Старик воззрился на меня и говорит:
- Это кто же такой?
- А по-твоему, кто это?
- Понятия не имею. Кто это?
- Том Сойер - вот кто!
Ей-богу, я чуть не провалился сквозь землю! Но особенно разбираться было
некогда; старик схватил меня за руки и давай пожимать, а его жена в это
время так и прыгает вокруг нас, и плачет, и смеется; потом оба они
засыпали меня вопросами про Сида, и про Мэри, и вообще про всех родных.

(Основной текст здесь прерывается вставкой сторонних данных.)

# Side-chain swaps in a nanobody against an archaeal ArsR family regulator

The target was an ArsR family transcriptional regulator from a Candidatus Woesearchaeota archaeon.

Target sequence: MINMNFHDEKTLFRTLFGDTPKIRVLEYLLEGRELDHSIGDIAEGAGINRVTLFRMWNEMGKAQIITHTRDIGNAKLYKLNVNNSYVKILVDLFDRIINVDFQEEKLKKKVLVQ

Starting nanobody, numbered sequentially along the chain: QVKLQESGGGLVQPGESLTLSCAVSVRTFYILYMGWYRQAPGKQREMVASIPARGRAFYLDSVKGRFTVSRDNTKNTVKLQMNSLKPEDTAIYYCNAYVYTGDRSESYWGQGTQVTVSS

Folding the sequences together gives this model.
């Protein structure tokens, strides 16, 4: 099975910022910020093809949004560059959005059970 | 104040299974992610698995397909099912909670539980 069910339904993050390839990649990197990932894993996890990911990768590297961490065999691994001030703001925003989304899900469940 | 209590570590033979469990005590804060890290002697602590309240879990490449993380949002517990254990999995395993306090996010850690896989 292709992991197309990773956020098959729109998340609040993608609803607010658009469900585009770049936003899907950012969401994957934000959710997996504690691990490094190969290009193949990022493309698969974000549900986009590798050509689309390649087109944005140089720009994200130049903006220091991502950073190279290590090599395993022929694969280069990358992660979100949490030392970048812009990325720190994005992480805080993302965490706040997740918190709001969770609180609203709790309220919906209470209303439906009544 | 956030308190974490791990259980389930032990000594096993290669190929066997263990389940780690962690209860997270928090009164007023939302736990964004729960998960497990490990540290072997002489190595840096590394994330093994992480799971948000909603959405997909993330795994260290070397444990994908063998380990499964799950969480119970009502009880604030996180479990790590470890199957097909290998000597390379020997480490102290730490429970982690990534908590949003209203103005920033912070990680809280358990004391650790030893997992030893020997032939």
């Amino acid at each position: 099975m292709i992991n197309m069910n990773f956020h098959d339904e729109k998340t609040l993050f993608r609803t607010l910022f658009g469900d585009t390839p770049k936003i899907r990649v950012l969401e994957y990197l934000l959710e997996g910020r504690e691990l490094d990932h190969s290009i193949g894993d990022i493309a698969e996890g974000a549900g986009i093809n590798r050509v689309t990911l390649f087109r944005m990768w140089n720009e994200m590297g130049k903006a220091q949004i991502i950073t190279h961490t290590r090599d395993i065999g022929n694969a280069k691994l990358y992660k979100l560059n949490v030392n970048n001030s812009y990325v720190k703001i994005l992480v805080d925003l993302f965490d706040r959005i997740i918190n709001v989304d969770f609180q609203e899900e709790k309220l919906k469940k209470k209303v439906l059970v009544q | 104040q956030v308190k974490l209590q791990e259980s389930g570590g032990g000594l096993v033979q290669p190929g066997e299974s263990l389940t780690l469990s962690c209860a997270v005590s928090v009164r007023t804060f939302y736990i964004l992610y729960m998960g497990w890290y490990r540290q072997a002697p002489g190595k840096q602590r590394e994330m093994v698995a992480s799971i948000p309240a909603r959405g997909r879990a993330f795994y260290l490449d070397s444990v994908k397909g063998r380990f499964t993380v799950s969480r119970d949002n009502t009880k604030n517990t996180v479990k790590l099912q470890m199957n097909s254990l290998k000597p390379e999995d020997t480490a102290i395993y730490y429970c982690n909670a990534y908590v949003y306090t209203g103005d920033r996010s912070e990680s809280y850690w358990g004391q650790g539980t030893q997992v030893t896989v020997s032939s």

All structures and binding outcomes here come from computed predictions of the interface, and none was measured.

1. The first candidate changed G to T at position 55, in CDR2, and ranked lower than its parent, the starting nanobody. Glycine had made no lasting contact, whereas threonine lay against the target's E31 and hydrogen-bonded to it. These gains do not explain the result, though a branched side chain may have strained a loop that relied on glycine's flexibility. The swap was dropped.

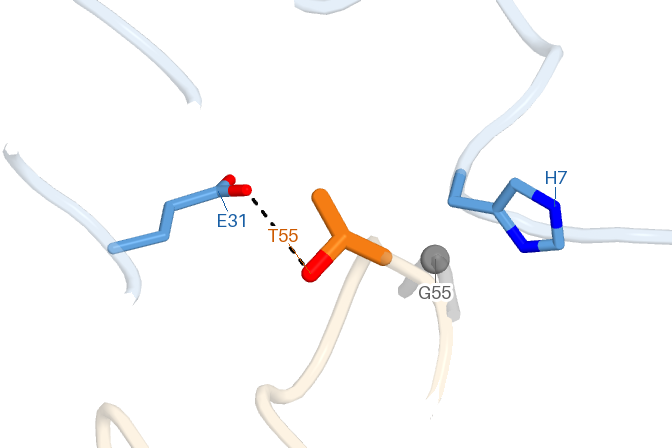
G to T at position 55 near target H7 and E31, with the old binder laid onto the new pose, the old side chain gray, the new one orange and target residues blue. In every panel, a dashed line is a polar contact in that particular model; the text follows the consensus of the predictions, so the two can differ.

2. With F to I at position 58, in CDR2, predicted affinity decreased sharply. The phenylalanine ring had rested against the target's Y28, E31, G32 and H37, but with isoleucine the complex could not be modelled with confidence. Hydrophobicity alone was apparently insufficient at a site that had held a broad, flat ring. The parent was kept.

И хоть они очень радовались, но все-таки по сравнению с моей радостью это
были сущие пустяки; я точно заново родился - до того был рад узнать, кто я
такой. Они ко мне целых два часа приставали, я весь язык себе отболтал,
рассказывая, так что он едва ворочался; и рассказал я им про свою семью -
то есть про семью Сойеров - столько, что хватило бы и на целый десяток
таких семей. А еще я объяснил им, как это вышло, что у нас взорвался
цилиндр в устье Уайт-Ривер, и как мы три дня его чинили. Все это сошло
гладко и подействовало отлично, потому что они в этом деле не особенно
разбирались и поняли только одно: что на починку ушло три дня. Если б я
сказал, что взорвалась головка болта, то и это сошло бы.
Теперь я чувствовал себя довольно прилично, с одной стороны, зато с другой
- довольно неважно. Быть Томом Сойером оказалось легко и приятно, и так
оно и шло легко и приятно, покуда я не заслышал пыхтенье парохода, который
шел с верховьев реки. Тут я и подумал: а вдруг Том Сойер едет на этом
самом пароходе? А вдруг он сейчас войдет в комнату да и назовет меня по
имени, прежде чем я успею ему подмигнуть?
Этого я допустить никак не мог, это вовсе не годилось. Надо, думаю, выйти
на дорогу и подстеречь его. Вот я им и сказал, что хочу съездить в город
за своими вещами. Старик тоже собрался было со мной, но я сказал, что мне
не хотелось бы его беспокоить, а лошадью я сумею править и сам.